The Fed’s outlook for an increase to the federal funds rate remains solid, however it should be noted that their dual mandate encourages them to only consider employment and inflation indicators. Although these metrics remain buoyant, there is some definite structural weakness in the broader US economy which begs the question, what if the wider economy fails to support a rate increase.
The reality is that the markets are strongly counting on a rate rise in 2015 and if this fails to eventuate, Gold will rise dramatically. Given that the majority of the western world is currently undertaking an easing bias, or experiencing lacklustre inflation, the concern is that this pattern will reach the shores of the US. Any deteriorating US domestic demand could lead to the Fed continuing to delay any form of monetary policy tightening.
Subsequently, the Fed’s Janet Yellen is playing a master game of “keep away” as she attempts to impact the markets expectations through statements that hint at eventual rate rises. However, Janet Yellen knows that any move to tighten monetary policy could potentially deflate the current equity bubble which has been supported not only by QE but also through a multitude of share buy-backs. Therefore, any move to raise rates can really only be supported by a broad range of stronger US economic indicators, not simply labour and inflation. Otherwise, the damage to a range of sectors could be quite marked.

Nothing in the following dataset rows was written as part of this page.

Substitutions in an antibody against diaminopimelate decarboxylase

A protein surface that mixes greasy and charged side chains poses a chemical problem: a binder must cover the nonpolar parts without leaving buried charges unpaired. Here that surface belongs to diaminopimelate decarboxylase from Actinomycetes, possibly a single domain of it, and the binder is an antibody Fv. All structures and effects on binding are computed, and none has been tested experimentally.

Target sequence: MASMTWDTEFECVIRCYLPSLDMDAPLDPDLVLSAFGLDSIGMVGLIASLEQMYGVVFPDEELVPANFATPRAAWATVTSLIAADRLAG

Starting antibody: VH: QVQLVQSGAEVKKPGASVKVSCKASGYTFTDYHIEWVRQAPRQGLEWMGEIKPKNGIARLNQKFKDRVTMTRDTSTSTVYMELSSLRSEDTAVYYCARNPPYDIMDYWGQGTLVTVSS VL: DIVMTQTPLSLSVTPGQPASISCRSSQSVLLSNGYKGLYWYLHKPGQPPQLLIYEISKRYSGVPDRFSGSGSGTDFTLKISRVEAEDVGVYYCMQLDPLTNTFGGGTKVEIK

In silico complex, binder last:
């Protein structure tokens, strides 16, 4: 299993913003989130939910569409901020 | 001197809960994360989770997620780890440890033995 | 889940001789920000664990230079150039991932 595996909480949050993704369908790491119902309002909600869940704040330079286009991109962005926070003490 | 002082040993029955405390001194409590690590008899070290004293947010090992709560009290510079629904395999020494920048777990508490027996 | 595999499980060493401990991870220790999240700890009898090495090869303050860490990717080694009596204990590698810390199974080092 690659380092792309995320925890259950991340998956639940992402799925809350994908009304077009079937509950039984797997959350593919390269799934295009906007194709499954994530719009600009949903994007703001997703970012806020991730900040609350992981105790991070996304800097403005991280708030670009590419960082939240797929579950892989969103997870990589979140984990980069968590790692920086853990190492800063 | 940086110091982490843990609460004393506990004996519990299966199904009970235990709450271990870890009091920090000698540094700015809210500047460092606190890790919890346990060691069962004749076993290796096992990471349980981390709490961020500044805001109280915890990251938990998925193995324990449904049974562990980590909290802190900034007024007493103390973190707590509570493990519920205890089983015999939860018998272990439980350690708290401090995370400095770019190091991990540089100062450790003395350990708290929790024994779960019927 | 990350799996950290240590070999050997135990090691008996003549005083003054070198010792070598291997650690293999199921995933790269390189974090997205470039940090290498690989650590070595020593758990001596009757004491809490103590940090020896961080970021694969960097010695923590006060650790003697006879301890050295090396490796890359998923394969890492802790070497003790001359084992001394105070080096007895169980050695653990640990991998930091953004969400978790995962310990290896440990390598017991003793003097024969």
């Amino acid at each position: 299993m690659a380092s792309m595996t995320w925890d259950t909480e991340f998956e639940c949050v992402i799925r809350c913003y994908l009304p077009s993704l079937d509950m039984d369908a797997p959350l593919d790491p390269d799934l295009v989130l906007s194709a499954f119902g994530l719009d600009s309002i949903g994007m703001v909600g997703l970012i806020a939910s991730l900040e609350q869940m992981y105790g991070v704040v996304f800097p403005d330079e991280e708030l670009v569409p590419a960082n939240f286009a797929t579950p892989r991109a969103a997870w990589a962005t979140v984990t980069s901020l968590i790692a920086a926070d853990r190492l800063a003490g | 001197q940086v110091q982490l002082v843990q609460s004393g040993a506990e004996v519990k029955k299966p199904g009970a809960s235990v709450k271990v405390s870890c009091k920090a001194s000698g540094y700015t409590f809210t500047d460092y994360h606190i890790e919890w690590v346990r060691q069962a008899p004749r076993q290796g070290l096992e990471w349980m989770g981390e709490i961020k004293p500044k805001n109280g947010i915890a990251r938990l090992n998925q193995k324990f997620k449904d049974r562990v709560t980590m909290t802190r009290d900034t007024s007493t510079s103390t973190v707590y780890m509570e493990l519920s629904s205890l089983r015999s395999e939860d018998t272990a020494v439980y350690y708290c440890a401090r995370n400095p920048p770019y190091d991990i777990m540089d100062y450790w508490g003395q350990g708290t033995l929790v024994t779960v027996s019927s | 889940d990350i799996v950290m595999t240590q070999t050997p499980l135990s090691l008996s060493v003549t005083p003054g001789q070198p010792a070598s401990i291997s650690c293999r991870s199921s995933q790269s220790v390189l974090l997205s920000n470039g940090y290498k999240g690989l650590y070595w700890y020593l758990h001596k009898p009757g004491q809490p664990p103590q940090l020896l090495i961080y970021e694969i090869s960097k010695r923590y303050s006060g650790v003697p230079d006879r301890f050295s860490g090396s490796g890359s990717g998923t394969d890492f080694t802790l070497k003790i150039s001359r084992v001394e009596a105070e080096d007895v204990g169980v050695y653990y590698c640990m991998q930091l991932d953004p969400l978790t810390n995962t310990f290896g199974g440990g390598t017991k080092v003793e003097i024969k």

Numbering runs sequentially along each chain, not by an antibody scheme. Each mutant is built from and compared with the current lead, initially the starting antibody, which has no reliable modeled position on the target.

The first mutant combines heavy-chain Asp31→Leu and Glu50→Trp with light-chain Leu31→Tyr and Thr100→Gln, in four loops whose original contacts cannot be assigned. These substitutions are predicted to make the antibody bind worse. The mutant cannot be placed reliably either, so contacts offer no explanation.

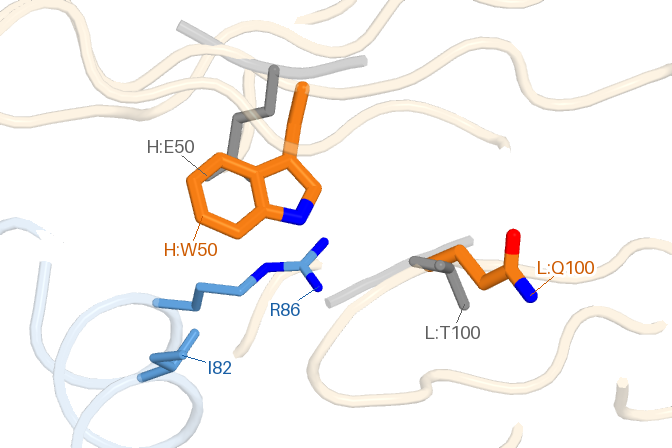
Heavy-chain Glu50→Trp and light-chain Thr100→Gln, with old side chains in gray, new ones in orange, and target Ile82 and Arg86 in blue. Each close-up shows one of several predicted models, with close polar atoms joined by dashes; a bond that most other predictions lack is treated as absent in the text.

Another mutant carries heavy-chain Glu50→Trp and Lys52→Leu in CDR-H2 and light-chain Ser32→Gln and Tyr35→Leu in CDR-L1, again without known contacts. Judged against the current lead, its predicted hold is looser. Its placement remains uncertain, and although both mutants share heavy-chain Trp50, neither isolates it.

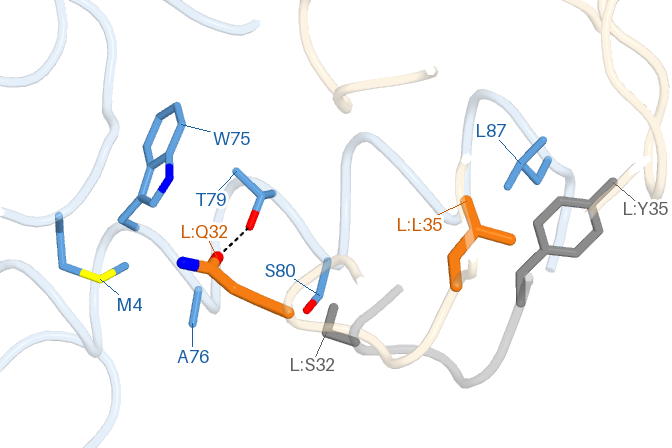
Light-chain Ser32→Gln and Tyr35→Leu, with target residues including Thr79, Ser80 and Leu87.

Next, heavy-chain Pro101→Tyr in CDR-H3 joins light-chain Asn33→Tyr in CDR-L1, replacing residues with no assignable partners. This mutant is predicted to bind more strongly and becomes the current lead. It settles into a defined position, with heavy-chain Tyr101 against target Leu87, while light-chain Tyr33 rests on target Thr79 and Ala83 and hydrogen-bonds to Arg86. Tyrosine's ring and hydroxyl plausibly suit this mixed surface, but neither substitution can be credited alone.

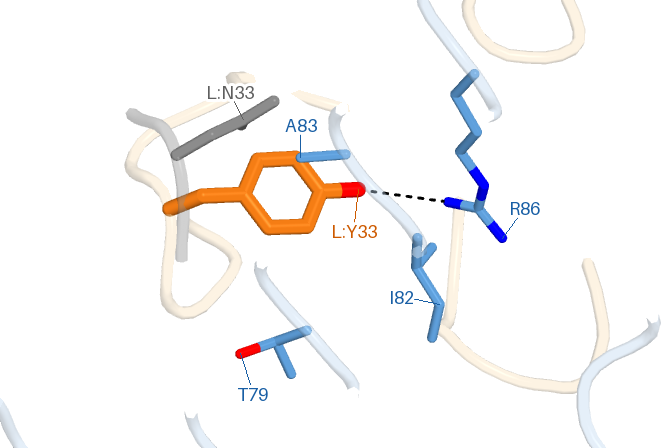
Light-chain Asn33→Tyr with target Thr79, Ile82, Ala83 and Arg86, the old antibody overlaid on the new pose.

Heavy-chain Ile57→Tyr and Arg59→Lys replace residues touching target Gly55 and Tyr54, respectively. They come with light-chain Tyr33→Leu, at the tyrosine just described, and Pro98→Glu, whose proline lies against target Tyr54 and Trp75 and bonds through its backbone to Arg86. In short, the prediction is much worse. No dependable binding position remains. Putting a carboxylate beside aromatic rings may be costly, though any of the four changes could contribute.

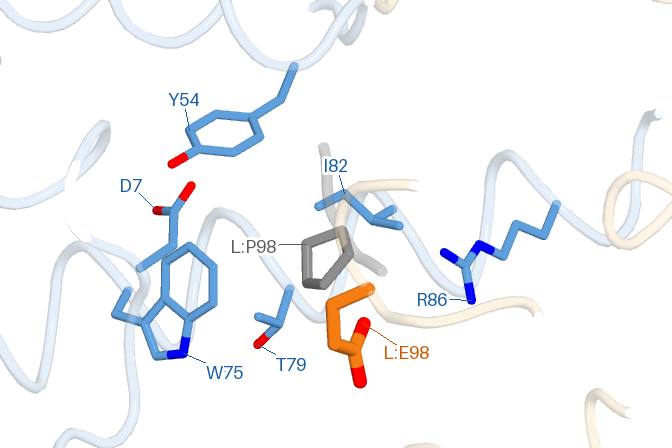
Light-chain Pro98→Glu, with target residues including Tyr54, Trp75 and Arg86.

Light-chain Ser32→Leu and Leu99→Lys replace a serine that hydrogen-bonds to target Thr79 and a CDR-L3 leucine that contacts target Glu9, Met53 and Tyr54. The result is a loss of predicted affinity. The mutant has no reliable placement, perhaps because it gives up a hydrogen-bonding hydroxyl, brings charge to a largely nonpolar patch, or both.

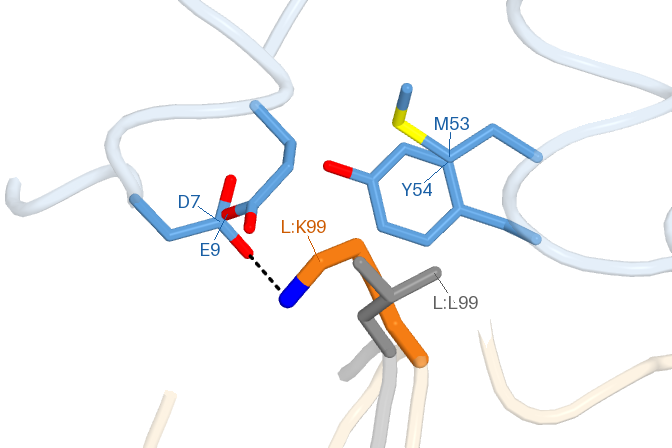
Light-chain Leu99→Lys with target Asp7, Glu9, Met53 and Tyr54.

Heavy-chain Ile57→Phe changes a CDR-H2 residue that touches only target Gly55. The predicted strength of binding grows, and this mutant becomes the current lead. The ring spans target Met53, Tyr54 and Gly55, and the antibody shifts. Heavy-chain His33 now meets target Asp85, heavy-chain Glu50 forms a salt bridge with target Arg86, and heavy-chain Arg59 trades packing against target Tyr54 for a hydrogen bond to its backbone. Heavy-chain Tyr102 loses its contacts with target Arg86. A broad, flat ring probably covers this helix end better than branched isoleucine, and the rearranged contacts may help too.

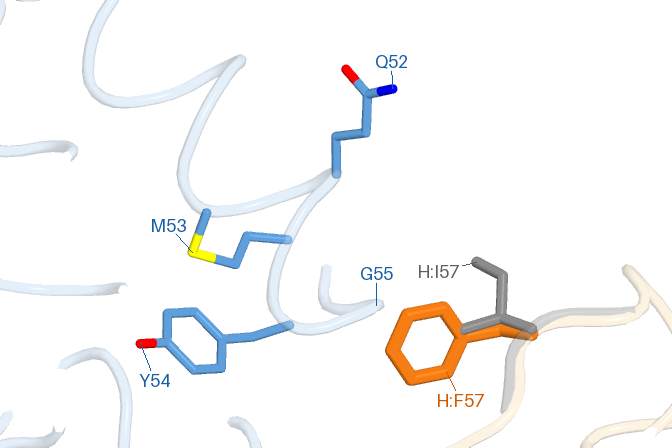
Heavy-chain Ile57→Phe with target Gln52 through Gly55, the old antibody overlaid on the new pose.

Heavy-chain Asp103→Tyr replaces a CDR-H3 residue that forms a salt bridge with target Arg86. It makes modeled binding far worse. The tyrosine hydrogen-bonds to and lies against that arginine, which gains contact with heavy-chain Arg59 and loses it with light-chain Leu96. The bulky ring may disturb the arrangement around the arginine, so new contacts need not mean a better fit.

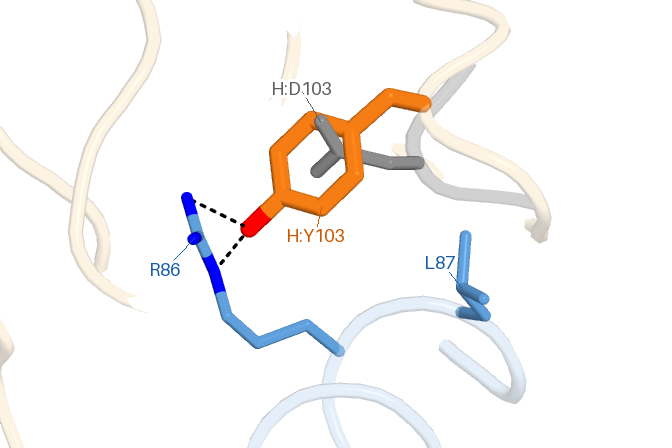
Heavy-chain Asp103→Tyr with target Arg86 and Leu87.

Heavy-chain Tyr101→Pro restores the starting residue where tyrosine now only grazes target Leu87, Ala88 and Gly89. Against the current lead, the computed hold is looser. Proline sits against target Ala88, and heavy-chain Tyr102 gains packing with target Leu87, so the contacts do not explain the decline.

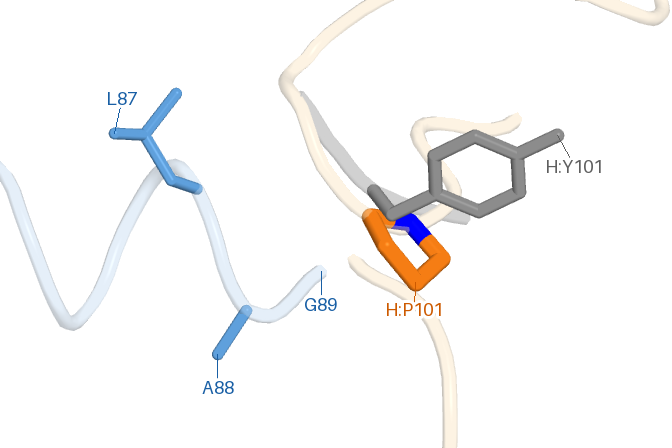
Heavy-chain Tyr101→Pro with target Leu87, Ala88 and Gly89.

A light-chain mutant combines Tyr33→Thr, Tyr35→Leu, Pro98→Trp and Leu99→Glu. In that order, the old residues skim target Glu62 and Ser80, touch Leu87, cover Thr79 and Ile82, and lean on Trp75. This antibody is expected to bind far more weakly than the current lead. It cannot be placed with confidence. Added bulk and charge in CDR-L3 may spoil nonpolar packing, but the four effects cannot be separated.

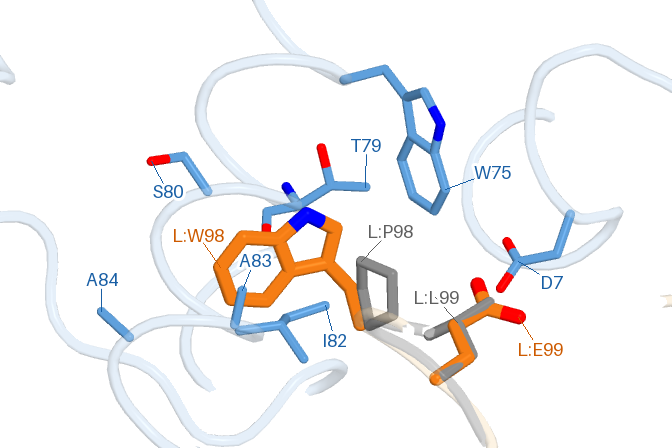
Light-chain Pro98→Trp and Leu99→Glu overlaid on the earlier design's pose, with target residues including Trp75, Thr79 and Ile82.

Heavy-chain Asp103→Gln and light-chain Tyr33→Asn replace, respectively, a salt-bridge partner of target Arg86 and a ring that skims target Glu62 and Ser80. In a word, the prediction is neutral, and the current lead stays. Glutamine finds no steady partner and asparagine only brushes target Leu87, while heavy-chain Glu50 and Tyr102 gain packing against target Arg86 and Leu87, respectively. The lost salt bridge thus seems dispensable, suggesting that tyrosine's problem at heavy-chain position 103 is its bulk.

The reality is that Gold is currently under- valued given the historical connection to the global M2-Money supply. The metal effectively decoupled from that metric in October of 2012 and has been in a bear trend ever since. However, in the long term, the world will return to normal inflation and gold should be expected to rally strongly.
In the medium term, the yellow metal is likely to continue basing around the $1140/ounce level but the real risk factor at play will be if and when the Fed raises rates. It would appear that the market has already substantially priced in the chance of a rate rise in the current gold price and therefore any failure to fulfil this expectation will cause a massive revaluation.

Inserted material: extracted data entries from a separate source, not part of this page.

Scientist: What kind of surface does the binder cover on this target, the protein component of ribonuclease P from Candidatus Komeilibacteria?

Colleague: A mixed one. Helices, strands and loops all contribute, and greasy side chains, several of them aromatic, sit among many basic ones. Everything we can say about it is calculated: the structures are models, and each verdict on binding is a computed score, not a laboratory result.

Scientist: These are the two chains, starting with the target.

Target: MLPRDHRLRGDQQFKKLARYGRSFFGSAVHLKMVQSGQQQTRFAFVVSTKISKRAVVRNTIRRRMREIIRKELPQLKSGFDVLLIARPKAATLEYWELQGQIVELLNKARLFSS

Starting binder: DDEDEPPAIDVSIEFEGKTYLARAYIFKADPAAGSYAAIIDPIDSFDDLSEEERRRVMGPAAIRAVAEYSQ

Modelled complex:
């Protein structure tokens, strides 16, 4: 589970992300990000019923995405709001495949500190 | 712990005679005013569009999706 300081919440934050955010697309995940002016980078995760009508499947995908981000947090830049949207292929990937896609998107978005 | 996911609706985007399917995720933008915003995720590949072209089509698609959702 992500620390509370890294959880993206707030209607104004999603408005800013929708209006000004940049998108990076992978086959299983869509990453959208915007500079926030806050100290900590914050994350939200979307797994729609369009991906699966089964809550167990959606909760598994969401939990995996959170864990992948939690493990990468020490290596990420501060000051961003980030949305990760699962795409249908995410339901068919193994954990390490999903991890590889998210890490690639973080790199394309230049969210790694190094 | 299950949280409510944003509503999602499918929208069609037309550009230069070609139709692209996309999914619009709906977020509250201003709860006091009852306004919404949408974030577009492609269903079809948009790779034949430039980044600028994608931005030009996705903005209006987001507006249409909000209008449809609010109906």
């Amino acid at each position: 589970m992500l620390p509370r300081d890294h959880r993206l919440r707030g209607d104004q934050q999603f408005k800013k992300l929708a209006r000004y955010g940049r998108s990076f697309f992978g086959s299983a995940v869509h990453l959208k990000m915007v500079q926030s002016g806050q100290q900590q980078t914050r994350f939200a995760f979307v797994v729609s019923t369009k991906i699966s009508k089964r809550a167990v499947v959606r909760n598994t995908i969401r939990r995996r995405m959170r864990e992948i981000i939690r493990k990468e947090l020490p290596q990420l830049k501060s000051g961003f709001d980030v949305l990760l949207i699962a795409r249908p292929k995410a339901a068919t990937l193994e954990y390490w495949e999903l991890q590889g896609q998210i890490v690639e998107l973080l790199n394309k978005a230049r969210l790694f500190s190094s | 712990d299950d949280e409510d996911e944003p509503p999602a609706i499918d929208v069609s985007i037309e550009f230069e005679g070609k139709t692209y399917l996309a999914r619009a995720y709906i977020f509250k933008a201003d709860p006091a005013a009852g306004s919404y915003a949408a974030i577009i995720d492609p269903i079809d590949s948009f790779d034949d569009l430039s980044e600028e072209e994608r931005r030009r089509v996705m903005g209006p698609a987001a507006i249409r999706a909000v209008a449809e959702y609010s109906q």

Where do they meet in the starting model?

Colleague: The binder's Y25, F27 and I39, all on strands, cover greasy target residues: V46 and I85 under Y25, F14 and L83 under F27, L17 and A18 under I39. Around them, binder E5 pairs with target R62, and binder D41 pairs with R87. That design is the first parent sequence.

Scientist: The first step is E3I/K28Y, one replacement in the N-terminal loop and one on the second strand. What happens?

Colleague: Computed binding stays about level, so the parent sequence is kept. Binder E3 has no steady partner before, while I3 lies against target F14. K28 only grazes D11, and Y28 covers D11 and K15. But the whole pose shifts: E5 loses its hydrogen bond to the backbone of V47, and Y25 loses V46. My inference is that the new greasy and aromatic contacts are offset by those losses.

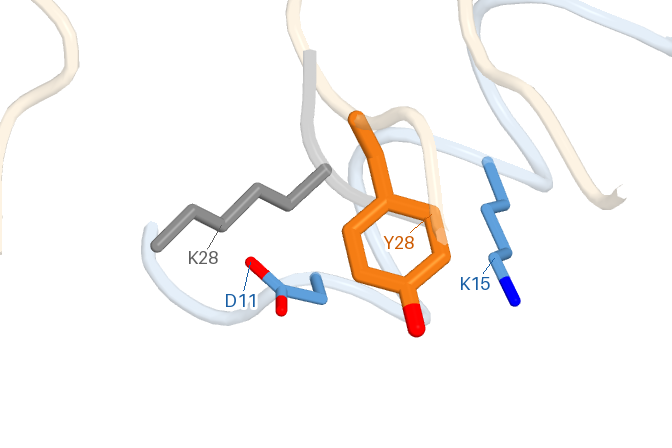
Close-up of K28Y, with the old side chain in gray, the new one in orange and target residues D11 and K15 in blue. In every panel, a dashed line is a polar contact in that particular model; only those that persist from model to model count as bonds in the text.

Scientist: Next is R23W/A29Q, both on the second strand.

Ultimately, I will state on the record that I do not believe that the Fed currently has an economic case to raise interest rates and that a weakening global market likely means that such a rise is improbable in 2015. Given Janet Yellen’s continual lack of timing and tone of her statements, it suggests to me that the status quo shall remain in place for the remainder of the year. However, one day soon, the market will wake up to the fact that they have been tricked…and then gold will soar!